According to Book 7, the P/E ratio will decline if the dividend payout ratio declines, which makes sense, since it is the numerator in the equation (D1/E1)/(k-g), however, if the dividend payout ratio decreases, doesn’t g increase, which would cause the opposite effect? Also, the Schweser notes say that the P/E formula is simply a rearrangement of the DDM (which is apparent), and as such, the same changes should have the same effect on both, however, if the dividend payout ratio decreases, shouldn’t D1/(k-g) increase? If so, these would be conflicting… I hate book 7

plug some numbers in and work it out using some different payout ratios and growth rates, derived from a constant earnings and ROE. It has to do with mathematical differences. ie., say EPS=3, ROE=.18, try figuring it out using payout ratios of 40% and then 20%.

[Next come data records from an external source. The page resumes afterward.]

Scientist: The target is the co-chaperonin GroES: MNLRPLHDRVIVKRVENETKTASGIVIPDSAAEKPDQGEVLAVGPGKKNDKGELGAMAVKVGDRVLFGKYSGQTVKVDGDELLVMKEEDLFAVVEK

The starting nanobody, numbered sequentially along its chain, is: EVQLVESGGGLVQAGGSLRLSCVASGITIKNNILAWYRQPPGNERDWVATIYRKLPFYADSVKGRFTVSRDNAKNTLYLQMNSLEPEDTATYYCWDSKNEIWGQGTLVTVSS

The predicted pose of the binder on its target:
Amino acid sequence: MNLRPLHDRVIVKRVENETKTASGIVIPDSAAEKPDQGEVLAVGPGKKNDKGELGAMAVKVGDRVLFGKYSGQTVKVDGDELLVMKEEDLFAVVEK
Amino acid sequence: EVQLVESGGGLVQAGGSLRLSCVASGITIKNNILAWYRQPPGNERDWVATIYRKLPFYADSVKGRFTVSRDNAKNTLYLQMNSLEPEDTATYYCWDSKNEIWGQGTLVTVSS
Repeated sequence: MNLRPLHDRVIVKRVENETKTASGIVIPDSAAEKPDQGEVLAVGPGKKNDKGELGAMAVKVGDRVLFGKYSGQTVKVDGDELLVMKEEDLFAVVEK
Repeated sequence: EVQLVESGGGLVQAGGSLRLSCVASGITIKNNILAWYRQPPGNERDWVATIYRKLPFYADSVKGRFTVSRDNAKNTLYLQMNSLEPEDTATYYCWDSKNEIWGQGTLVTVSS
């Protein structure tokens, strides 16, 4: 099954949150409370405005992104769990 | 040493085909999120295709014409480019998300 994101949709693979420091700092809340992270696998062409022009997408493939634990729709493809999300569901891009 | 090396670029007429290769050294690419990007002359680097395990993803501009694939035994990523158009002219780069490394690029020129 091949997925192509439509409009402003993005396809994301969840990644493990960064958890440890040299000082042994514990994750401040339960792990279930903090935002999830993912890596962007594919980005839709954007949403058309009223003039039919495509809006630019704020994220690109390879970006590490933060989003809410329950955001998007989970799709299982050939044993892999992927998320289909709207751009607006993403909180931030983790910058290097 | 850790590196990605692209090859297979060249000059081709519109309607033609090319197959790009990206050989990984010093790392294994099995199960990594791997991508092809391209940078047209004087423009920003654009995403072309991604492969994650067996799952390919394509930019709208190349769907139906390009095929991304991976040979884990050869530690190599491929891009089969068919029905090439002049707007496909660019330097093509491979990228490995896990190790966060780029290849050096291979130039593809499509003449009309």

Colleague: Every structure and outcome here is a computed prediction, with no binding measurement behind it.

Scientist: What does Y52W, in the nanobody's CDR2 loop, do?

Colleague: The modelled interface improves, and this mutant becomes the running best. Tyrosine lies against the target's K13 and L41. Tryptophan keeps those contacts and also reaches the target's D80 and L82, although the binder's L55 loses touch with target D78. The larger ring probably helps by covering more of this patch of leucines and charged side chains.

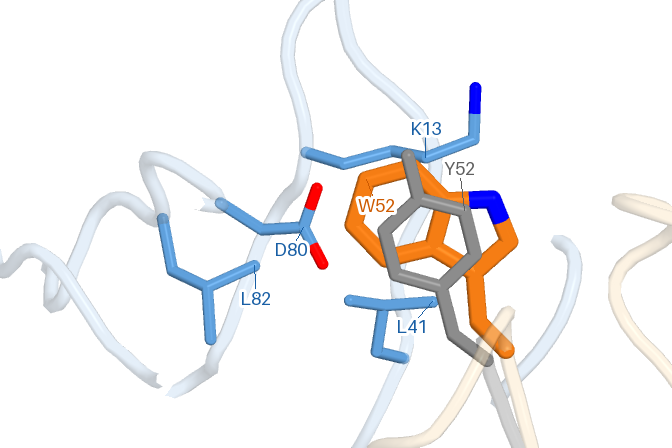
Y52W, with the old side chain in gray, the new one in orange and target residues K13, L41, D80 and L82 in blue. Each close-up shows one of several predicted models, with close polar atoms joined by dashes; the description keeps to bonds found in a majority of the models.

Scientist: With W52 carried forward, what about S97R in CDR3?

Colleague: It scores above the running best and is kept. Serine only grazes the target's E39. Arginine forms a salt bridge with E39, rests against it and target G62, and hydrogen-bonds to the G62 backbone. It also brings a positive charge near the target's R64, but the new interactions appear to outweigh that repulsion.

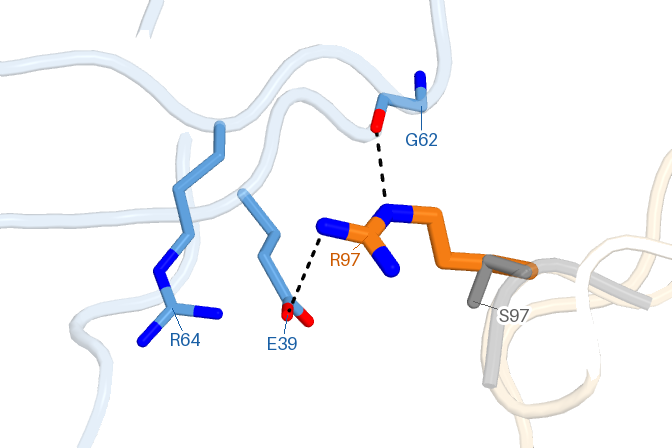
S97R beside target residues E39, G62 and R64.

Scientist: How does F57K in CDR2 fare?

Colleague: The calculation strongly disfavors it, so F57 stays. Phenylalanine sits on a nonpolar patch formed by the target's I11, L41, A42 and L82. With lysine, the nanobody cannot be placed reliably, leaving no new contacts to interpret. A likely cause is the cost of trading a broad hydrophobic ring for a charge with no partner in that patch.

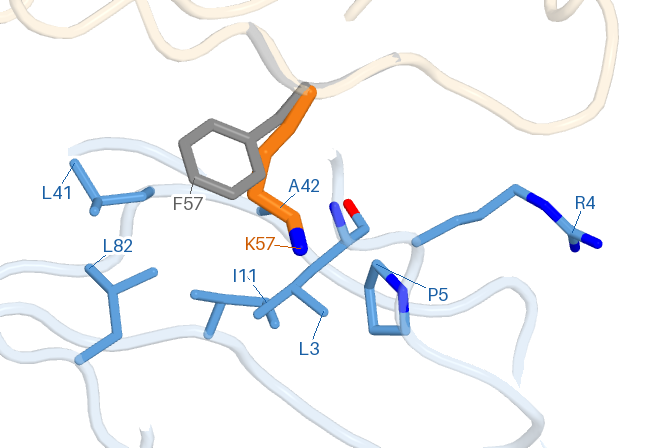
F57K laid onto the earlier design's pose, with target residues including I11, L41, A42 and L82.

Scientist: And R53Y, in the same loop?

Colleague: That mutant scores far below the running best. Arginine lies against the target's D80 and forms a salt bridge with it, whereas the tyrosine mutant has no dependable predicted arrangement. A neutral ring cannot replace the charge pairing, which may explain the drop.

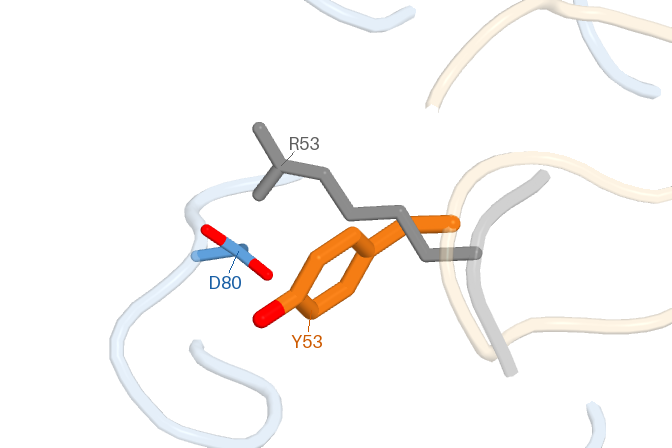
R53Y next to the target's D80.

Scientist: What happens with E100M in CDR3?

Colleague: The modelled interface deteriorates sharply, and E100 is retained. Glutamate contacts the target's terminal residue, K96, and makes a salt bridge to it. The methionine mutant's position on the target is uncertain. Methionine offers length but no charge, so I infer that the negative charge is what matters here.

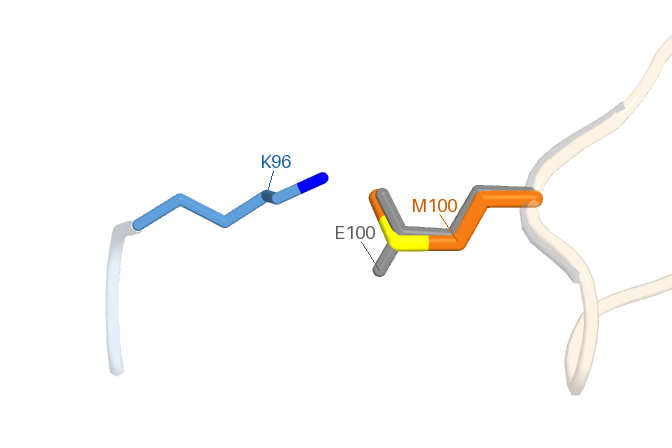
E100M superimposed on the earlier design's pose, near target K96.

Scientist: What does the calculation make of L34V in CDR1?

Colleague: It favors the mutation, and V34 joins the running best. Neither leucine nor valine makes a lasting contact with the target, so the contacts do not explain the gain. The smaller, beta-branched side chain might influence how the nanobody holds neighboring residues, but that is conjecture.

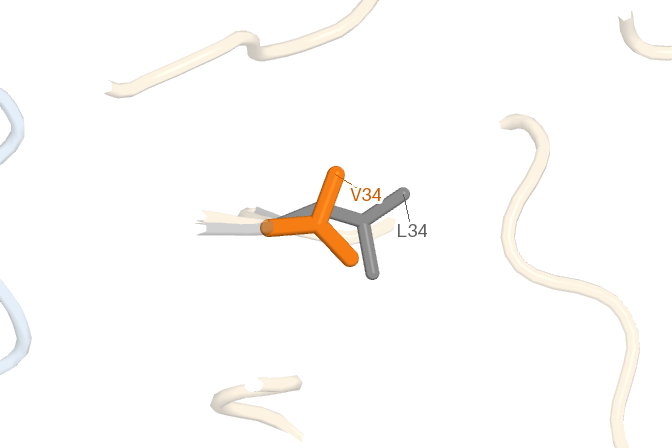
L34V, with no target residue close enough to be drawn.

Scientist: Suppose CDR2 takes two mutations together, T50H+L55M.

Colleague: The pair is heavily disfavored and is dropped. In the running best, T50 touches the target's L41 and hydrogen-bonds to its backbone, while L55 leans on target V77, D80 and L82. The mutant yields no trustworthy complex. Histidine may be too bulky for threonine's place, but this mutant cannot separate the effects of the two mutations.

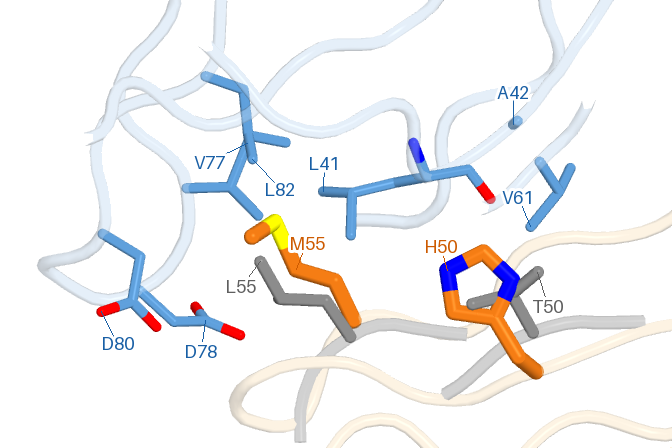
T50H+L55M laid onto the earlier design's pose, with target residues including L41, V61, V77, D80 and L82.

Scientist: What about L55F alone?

Skrillin, You gotta love Book 7. I believe the contradiction you are seeing is due to the fact that when the ROE of a company is above its required rate of return, increasing Div Payout will LOWER the share price. You investors would rather you reinvest your earnings into the company because you are able to earn returns above the required rate. The opposite is true if your ROE is less than the required rate. In this case your price would go up if you increased Div Payout.

^ thats the key…took me a while to get that, but after I did…all P/E questions are a peice of cake…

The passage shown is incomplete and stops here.